MAPK is vital in cell growth, differentiation, proliferation and apoptosis as an essential component of signal transduction (28). Certain studies have indicated that members of the MAPK signaling pathway, including ERK, p38 MAPK and JNK, are important in signal transduction pathways activated by stimuli and mediate a number of physiological and pathological changes in cell function (29). The MAPK pathway is also the signal cascade pathway of pro-inflammatory molecules and regulates the inflammatory response through NF-κB activation (30,31). In order to determine the effect of rhBNP in lung fibroblasts under LPS stimulation, the NF-κB pathway was investigated as it is involved in numerous cellular processes, particularly inflammation (32,33). Moreover, activation of NF-κB by cytokines, such as IL-1β, can promote inflammatory mediator production (32). Our previous study and certain recent studies have shown that inhibition of the NF-κB pathway ameliorated organ injury in animal models, which probably occurred via the inactivation of NF-κB p65 and further inhibition of inflammation (13,34,35). In the present study, activation of p38, ERK1/2 and JNK was detected in HFL-1 cells following treatment with LPS, and rhBNP treatment was shown to ameliorate this effect. In addition, the JNK inhibitor decreased IL-1β secretion in LPS-induced HFL-1 cells. Thus, these results indicate that the inhibition of the MAPK signaling pathway is the mechanism underlying the inhibition of the secretion of the inflammatory cytokines following treatment with rhBNP.
NF-κB is primarily found in the cytoplasm in an inactive non-DNA-binding form that is associated with the inhibitor protein IκB in unstimulated cells. Following simulation, NF-κB translocates into the nucleus and regulates the transcription of genes, including those coding for the inflammatory molecules (36). Previous studies have shown that sustained NF-κB activation is correlated with lung injury, and rhBNP was also involved in inhibiting inflammatory processes (17,37). The results of the present study indicated that LPS-induced IL-1β elevation was significantly inhibited by the NF-κB specific inhibitor PDTC, which demonstrated that an increase in LPS-induced IL-1β may depend on the NF-κB signaling pathway. Furthermore, NF-κB was significantly activated in LPS-induced HFL-1 cells as shown by increased expression of NF-κB p65 and p-IκB. However, rhBNP treatment significantly inhibited the activation of NF-κB that was induced by LPS. These results showed that the inhibitory effect of rhBNP on the LPS-induced IL-1β elevation was also dependent on the NF-κB activation.
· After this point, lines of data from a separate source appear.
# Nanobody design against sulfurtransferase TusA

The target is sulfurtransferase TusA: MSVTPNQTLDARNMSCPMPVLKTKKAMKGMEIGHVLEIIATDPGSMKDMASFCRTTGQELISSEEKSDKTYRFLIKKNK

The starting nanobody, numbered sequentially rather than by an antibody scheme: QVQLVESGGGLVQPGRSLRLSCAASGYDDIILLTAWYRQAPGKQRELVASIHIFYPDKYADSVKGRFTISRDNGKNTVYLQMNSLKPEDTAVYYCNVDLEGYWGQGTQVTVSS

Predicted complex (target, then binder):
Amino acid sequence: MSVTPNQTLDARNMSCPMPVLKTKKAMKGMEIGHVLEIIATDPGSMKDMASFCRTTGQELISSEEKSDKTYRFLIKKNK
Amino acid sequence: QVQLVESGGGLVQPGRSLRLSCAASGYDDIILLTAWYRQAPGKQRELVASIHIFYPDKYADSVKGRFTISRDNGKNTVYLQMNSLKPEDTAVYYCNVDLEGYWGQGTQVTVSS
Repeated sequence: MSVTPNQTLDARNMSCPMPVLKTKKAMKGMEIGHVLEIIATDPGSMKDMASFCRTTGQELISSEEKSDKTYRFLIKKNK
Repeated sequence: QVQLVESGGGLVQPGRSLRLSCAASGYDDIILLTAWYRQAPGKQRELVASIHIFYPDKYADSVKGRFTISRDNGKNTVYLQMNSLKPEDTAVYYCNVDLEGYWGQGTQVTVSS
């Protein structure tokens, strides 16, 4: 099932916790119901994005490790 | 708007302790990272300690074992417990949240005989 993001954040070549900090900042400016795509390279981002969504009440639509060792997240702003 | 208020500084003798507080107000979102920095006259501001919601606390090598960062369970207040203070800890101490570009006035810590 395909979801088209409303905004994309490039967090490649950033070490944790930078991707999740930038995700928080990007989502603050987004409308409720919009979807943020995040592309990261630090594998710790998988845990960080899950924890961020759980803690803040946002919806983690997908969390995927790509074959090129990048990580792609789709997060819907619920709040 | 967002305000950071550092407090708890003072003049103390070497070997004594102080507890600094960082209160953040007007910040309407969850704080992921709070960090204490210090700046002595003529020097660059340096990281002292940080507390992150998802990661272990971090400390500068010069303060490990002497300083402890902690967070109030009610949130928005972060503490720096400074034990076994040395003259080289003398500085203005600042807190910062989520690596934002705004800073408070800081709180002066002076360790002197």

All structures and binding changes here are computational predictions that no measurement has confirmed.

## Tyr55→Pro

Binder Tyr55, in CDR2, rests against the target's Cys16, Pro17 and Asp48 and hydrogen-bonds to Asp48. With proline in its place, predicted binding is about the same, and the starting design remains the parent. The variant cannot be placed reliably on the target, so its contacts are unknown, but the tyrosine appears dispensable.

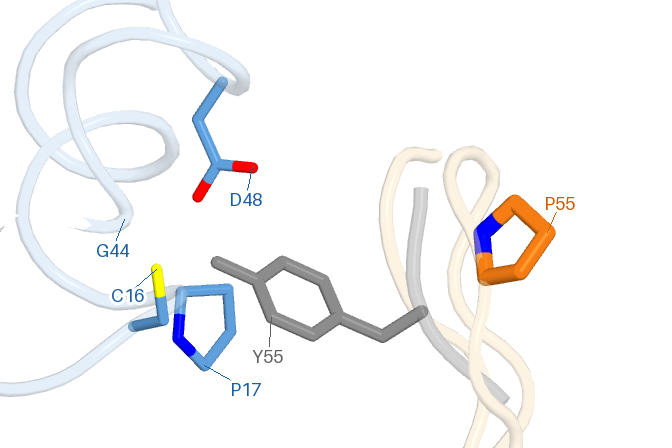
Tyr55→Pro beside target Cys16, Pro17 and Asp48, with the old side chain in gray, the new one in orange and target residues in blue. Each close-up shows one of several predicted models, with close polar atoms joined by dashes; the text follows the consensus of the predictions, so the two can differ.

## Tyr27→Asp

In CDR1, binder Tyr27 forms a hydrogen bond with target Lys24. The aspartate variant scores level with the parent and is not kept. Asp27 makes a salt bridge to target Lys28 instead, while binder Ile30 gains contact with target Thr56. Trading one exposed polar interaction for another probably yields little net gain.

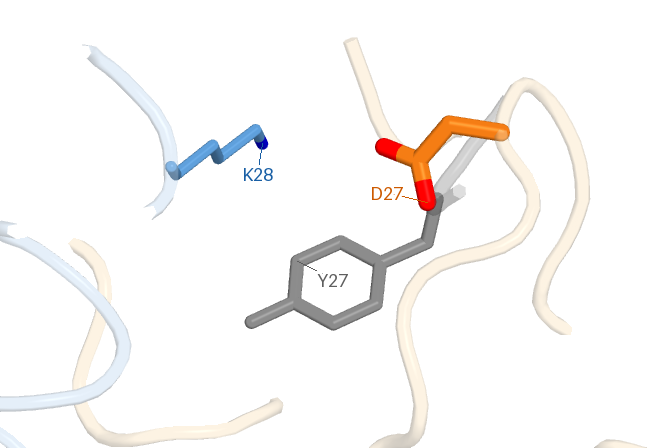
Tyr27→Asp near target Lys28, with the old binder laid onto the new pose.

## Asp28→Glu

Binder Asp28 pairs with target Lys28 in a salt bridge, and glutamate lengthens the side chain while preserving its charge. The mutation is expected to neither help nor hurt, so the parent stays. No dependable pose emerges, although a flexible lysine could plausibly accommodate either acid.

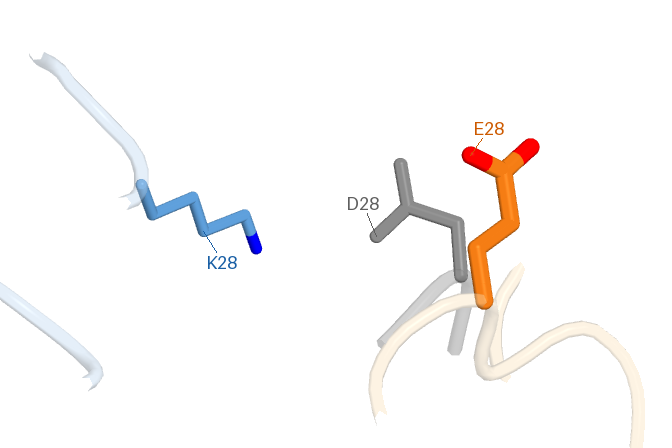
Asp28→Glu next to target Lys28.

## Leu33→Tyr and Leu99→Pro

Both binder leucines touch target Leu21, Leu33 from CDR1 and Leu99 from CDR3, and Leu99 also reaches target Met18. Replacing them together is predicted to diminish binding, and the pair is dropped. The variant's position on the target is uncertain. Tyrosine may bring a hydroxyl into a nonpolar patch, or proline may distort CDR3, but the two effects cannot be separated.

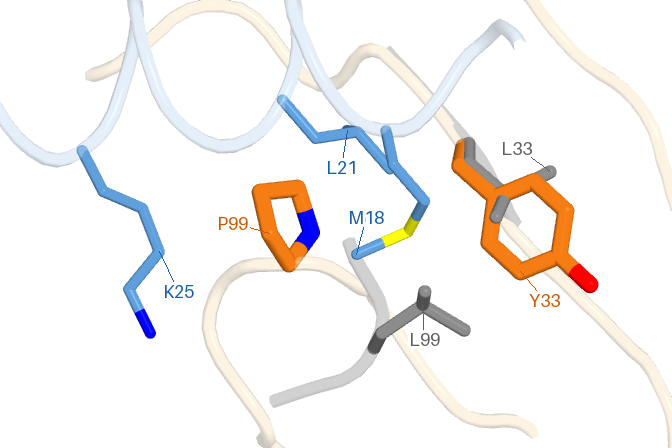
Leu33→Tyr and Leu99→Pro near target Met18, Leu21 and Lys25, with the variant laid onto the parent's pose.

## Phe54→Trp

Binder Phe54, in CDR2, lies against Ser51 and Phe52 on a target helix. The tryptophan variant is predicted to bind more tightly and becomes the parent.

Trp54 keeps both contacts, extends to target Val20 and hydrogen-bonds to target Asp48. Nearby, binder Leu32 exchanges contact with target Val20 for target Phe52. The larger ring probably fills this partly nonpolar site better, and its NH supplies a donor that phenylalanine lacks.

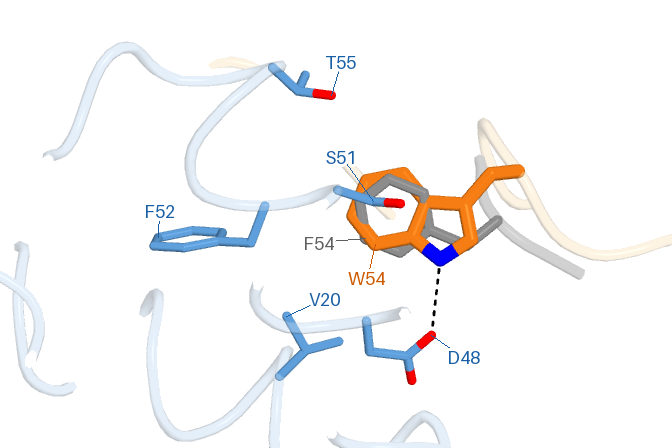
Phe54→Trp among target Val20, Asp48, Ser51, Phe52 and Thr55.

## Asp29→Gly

Furthermore, the JNK inhibitor attenuated the NF-κB activation that was induced by LPS, which suggested that LPS-induced NF-κB activation may be dependent on JNK activation.
In conclusion, the results of this study demonstrated that rhBNP could inhibit HFL-1 cell injury induced by LPS by inhibiting the MAPK and NF-κB signaling pathways. These findings indicate that rhBNP protects HFL-1 cell injury in response to endotoxin insult, and that rhBNP may be used not only as a diagnostic or prognostic biomarker in critical care units, but also as a novel therapeutic agent to ameliorate lung injury.